BURNE-JONES: THE ANNUNCIATION
THE ANGELS OF BURNE-JONES
VEROCCHIO: BAPTISM (detail of Leonardo's Angel)
The Burne-Jones type had rounder, more inquiring eyes, thinner cheeks, a sadder mouth, a more willowy figure. It appears often in long, flowing hair, with swirling drapery, and dramatic action. At other times one sees it as a romantic type consumed by a fever of passionate sentiment. The Annunciation shown herewith is not a very good illustration of this. The Madonna has a dull stare in her eyes as though she was something of an invalid, and even the angel has a semi-malarious look. But the melancholy, the sadness, the morbidity, so apparent in Botticelli are also apparent here. The picture is a fine example of the painter's decorative sense. It has been put together with much skill. Notice the architecture, the passageway at back, the bas reliefs, the repeated lines of the draperies in both the Madonna and the angel. One could almost wish it in stained glass, so beautifully would it fill an upright window.
Every painter of Botticelli's rank in Italy had a score or less of followers, and among them all there was never any dearth of sentimental Madonnas and pathetic angels. Florence held no monopoly of the subject.
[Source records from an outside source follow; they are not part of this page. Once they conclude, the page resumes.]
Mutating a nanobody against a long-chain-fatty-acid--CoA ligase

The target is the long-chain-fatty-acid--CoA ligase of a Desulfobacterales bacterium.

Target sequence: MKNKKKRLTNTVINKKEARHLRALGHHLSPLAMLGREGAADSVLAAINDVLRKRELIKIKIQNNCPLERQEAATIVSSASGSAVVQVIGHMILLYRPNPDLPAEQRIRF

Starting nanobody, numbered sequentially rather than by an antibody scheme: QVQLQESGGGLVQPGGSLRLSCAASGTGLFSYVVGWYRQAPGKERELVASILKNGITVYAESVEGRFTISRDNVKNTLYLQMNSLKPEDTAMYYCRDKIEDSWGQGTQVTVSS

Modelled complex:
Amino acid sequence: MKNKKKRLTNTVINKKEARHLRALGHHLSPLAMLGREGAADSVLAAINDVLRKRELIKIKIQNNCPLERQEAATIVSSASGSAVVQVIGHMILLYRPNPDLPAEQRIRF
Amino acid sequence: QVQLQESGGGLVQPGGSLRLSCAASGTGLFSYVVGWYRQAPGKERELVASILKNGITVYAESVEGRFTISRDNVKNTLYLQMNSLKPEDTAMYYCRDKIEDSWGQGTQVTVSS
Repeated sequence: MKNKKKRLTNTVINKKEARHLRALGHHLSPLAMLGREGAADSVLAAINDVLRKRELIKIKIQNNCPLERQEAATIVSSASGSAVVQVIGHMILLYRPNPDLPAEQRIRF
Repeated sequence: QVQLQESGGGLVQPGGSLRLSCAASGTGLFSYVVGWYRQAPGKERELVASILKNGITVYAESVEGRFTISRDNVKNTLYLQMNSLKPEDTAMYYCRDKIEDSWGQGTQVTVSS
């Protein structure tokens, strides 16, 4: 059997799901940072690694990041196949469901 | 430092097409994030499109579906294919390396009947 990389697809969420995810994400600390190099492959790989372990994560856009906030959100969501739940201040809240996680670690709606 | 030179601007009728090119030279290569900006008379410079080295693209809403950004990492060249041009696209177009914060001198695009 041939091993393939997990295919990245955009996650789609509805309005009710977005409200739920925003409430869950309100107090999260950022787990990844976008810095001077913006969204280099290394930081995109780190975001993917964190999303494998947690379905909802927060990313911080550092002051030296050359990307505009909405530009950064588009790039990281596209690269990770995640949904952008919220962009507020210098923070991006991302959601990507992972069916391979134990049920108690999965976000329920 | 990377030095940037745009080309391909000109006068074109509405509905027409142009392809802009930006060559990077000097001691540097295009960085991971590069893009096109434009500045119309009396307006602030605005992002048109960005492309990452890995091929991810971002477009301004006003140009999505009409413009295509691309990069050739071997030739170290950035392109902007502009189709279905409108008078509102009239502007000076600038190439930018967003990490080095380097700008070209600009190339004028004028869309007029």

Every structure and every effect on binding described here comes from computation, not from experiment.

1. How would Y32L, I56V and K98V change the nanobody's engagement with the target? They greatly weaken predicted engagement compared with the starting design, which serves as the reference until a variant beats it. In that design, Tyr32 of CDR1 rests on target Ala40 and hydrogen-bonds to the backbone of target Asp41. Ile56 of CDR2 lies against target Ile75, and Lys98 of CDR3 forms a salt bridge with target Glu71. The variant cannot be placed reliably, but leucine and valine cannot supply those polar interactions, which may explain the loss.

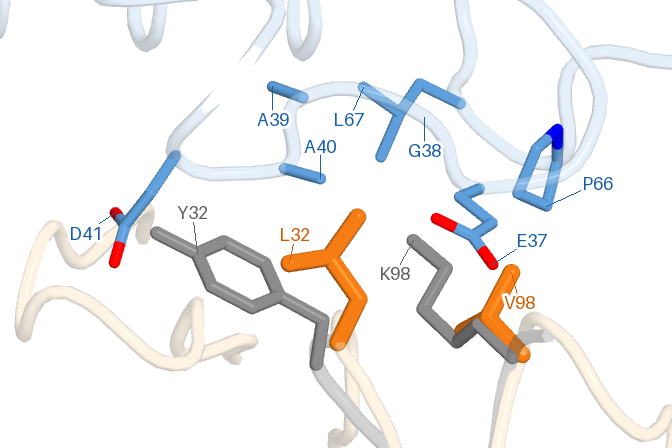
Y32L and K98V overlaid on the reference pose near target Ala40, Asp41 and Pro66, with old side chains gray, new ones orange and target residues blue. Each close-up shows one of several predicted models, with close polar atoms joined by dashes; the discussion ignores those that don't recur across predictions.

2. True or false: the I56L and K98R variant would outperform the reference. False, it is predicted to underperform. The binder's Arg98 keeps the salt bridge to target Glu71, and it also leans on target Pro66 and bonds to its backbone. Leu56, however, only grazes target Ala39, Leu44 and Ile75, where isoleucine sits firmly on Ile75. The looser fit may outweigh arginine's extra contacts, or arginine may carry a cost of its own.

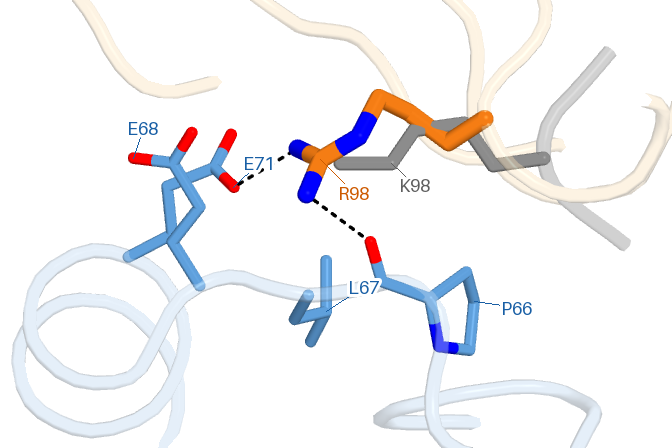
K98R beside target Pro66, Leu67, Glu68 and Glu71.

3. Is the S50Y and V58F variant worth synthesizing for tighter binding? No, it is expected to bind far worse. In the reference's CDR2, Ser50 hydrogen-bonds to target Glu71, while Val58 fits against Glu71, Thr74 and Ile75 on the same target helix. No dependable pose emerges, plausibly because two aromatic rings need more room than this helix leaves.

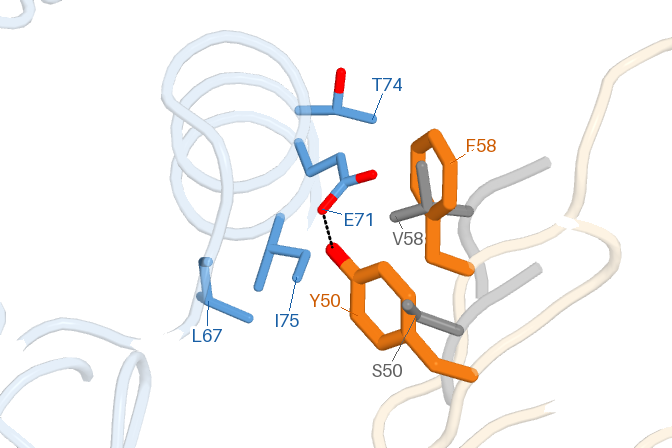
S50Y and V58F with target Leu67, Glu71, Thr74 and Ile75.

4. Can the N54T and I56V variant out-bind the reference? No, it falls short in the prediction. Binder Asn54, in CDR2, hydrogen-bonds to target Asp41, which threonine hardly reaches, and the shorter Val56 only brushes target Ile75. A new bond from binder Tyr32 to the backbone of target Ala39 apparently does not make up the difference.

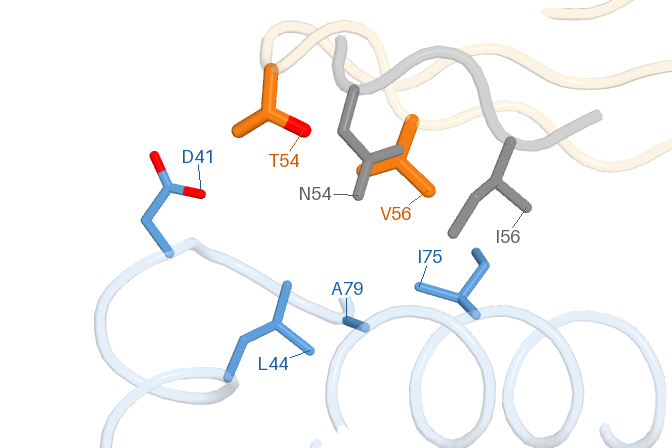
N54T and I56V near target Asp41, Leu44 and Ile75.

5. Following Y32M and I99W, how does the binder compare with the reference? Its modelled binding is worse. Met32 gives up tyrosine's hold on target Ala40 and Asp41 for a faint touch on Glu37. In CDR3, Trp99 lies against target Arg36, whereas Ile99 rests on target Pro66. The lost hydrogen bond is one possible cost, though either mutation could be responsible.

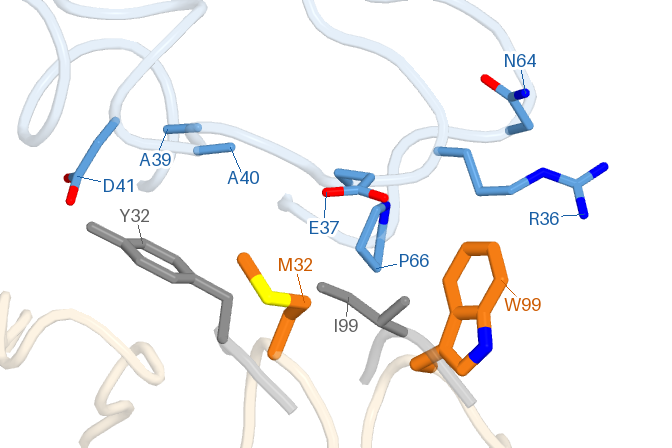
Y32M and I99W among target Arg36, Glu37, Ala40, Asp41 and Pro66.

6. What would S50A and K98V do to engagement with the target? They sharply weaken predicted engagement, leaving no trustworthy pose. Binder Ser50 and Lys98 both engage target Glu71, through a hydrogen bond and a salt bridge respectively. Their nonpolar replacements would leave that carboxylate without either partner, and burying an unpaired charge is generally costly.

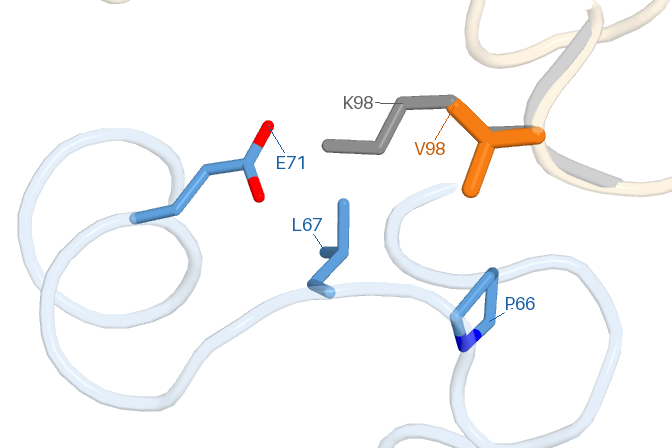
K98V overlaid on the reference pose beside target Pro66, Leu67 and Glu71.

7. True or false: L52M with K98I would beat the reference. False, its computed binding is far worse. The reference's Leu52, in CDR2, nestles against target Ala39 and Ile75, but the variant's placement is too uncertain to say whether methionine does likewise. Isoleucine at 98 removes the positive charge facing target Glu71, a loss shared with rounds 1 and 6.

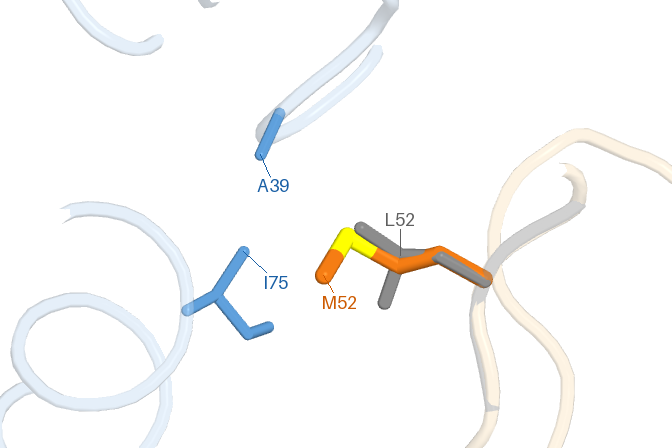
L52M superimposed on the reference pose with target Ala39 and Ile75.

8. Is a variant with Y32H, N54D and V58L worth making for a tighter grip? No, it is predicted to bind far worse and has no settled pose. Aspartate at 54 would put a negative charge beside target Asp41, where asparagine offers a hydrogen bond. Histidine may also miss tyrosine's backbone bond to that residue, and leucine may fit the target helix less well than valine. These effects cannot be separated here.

ANGELS OF BELLINI AND CARPACCIO
At Venice in the early days were Bellini and Carpaccio, who produced famous Madonnas and most lovable angels. They are different angels from those of Botticelli. In fact, they are little more than handsome children naïvely making music for the Madonna and Child. Their unconscious quality is captivating. How very childlike, in their pure faces, their golden hair, their round legs and fat little hands! The models were perhaps the painter's own children. Why not? Was not the Madonna, nine times out of ten, the painter's own wife? And how better could he depict the winged messengers of the sky than by painting them with the forms of those he loved here below? It is only a step across the world from heaven to earth, and is not love the band that unites them?